What to produce => Your reply should repeat all records verbatim and contain no images.

Collection entries
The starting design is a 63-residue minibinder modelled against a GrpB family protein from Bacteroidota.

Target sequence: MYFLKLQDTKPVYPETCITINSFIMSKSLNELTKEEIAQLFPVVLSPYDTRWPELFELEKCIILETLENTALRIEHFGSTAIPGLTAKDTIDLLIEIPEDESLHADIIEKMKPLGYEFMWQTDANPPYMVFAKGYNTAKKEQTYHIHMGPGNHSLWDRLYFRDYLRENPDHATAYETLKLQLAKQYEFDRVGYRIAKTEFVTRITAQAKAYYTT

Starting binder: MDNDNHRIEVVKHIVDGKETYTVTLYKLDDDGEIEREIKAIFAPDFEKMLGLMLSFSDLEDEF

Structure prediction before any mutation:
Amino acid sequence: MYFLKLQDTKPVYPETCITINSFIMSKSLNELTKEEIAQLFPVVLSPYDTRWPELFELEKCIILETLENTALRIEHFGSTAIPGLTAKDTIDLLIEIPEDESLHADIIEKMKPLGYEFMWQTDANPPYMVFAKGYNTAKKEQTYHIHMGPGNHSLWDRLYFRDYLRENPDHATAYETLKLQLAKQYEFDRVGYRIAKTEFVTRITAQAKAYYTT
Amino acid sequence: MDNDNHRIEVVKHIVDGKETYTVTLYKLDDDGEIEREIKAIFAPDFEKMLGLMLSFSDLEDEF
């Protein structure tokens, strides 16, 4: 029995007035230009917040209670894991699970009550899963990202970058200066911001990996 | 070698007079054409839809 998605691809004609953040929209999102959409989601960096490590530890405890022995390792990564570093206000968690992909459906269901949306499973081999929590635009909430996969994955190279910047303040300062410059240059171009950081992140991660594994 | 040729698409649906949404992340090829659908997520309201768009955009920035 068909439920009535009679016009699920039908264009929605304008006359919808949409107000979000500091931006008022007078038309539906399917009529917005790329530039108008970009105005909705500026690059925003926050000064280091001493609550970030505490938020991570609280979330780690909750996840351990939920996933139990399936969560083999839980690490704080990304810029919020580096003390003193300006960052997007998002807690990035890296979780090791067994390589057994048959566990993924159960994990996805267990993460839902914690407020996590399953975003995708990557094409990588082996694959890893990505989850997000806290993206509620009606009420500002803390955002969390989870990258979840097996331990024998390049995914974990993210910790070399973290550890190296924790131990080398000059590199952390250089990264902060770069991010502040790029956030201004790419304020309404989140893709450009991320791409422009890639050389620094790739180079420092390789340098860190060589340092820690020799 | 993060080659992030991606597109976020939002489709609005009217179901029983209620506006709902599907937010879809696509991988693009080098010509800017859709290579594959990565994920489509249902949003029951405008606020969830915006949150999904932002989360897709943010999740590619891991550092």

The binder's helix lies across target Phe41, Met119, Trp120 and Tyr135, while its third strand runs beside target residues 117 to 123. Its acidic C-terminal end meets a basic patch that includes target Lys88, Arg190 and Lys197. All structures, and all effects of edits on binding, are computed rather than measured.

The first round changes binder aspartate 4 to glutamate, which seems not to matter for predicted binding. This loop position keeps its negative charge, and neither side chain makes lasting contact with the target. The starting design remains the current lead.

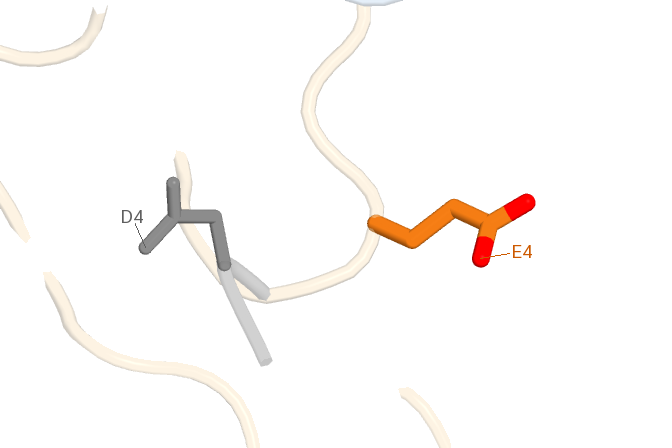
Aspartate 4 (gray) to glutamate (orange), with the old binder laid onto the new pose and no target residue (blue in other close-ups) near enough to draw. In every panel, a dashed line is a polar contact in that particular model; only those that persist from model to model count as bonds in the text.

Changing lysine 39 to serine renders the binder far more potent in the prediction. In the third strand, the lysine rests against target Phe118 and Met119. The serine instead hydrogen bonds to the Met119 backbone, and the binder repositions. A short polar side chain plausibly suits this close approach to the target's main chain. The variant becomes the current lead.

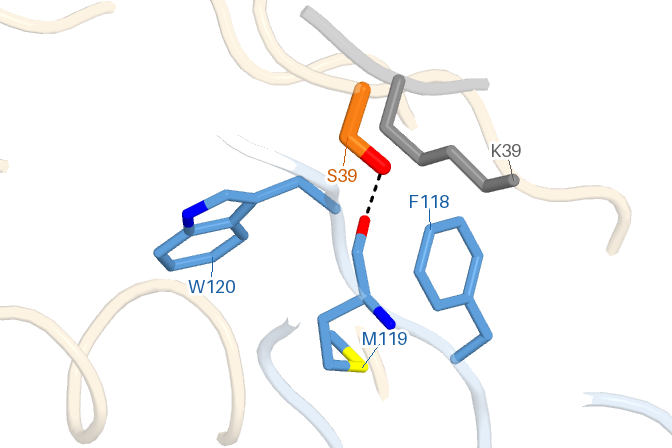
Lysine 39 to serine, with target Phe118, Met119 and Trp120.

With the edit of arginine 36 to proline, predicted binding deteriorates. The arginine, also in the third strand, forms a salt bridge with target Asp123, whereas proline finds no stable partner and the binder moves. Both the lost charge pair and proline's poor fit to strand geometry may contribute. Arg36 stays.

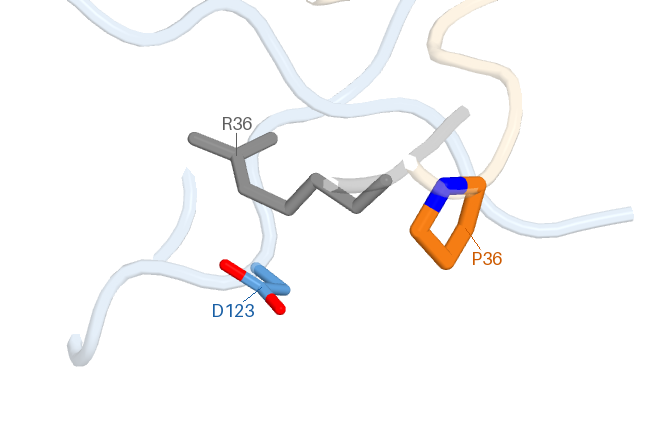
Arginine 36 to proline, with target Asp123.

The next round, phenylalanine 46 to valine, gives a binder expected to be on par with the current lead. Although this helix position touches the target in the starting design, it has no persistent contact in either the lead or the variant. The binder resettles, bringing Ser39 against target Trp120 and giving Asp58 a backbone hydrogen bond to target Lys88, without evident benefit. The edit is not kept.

Result of the task =>
The starting design is a 63-residue minibinder modelled against a GrpB family protein from Bacteroidota.

Target sequence: MYFLKLQDTKPVYPETCITINSFIMSKSLNELTKEEIAQLFPVVLSPYDTRWPELFELEKCIILETLENTALRIEHFGSTAIPGLTAKDTIDLLIEIPEDESLHADIIEKMKPLGYEFMWQTDANPPYMVFAKGYNTAKKEQTYHIHMGPGNHSLWDRLYFRDYLRENPDHATAYETLKLQLAKQYEFDRVGYRIAKTEFVTRITAQAKAYYTT

Starting binder: MDNDNHRIEVVKHIVDGKETYTVTLYKLDDDGEIEREIKAIFAPDFEKMLGLMLSFSDLEDEF

Structure prediction before any mutation:
Amino acid sequence: MYFLKLQDTKPVYPETCITINSFIMSKSLNELTKEEIAQLFPVVLSPYDTRWPELFELEKCIILETLENTALRIEHFGSTAIPGLTAKDTIDLLIEIPEDESLHADIIEKMKPLGYEFMWQTDANPPYMVFAKGYNTAKKEQTYHIHMGPGNHSLWDRLYFRDYLRENPDHATAYETLKLQLAKQYEFDRVGYRIAKTEFVTRITAQAKAYYTT
Amino acid sequence: MDNDNHRIEVVKHIVDGKETYTVTLYKLDDDGEIEREIKAIFAPDFEKMLGLMLSFSDLEDEF
């Protein structure tokens, strides 16, 4: 029995007035230009917040209670894991699970009550899963990202970058200066911001990996 | 070698007079054409839809 998605691809004609953040929209999102959409989601960096490590530890405890022995390792990564570093206000968690992909459906269901949306499973081999929590635009909430996969994955190279910047303040300062410059240059171009950081992140991660594994 | 040729698409649906949404992340090829659908997520309201768009955009920035 068909439920009535009679016009699920039908264009929605304008006359919808949409107000979000500091931006008022007078038309539906399917009529917005790329530039108008970009105005909705500026690059925003926050000064280091001493609550970030505490938020991570609280979330780690909750996840351990939920996933139990399936969560083999839980690490704080990304810029919020580096003390003193300006960052997007998002807690990035890296979780090791067994390589057994048959566990993924159960994990996805267990993460839902914690407020996590399953975003995708990557094409990588082996694959890893990505989850997000806290993206509620009606009420500002803390955002969390989870990258979840097996331990024998390049995914974990993210910790070399973290550890190296924790131990080398000059590199952390250089990264902060770069991010502040790029956030201004790419304020309404989140893709450009991320791409422009890639050389620094790739180079420092390789340098860190060589340092820690020799 | 993060080659992030991606597109976020939002489709609005009217179901029983209620506006709902599907937010879809696509991988693009080098010509800017859709290579594959990565994920489509249902949003029951405008606020969830915006949150999904932002989360897709943010999740590619891991550092």

The binder's helix lies across target Phe41, Met119, Trp120 and Tyr135, while its third strand runs beside target residues 117 to 123. Its acidic C-terminal end meets a basic patch that includes target Lys88, Arg190 and Lys197. All structures, and all effects of edits on binding, are computed rather than measured.

The first round changes binder aspartate 4 to glutamate, which seems not to matter for predicted binding. This loop position keeps its negative charge, and neither side chain makes lasting contact with the target. The starting design remains the current lead.

Aspartate 4 (gray) to glutamate (orange), with the old binder laid onto the new pose and no target residue (blue in other close-ups) near enough to draw. In every panel, a dashed line is a polar contact in that particular model; only those that persist from model to model count as bonds in the text.

Changing lysine 39 to serine renders the binder far more potent in the prediction. In the third strand, the lysine rests against target Phe118 and Met119. The serine instead hydrogen bonds to the Met119 backbone, and the binder repositions. A short polar side chain plausibly suits this close approach to the target's main chain. The variant becomes the current lead.

Lysine 39 to serine, with target Phe118, Met119 and Trp120.

With the edit of arginine 36 to proline, predicted binding deteriorates. The arginine, also in the third strand, forms a salt bridge with target Asp123, whereas proline finds no stable partner and the binder moves. Both the lost charge pair and proline's poor fit to strand geometry may contribute. Arg36 stays.

Arginine 36 to proline, with target Asp123.

The next round, phenylalanine 46 to valine, gives a binder expected to be on par with the current lead. Although this helix position touches the target in the starting design, it has no persistent contact in either the lead or the variant. The binder resettles, bringing Ser39 against target Trp120 and giving Asp58 a backbone hydrogen bond to target Lys88, without evident benefit. The edit is not kept.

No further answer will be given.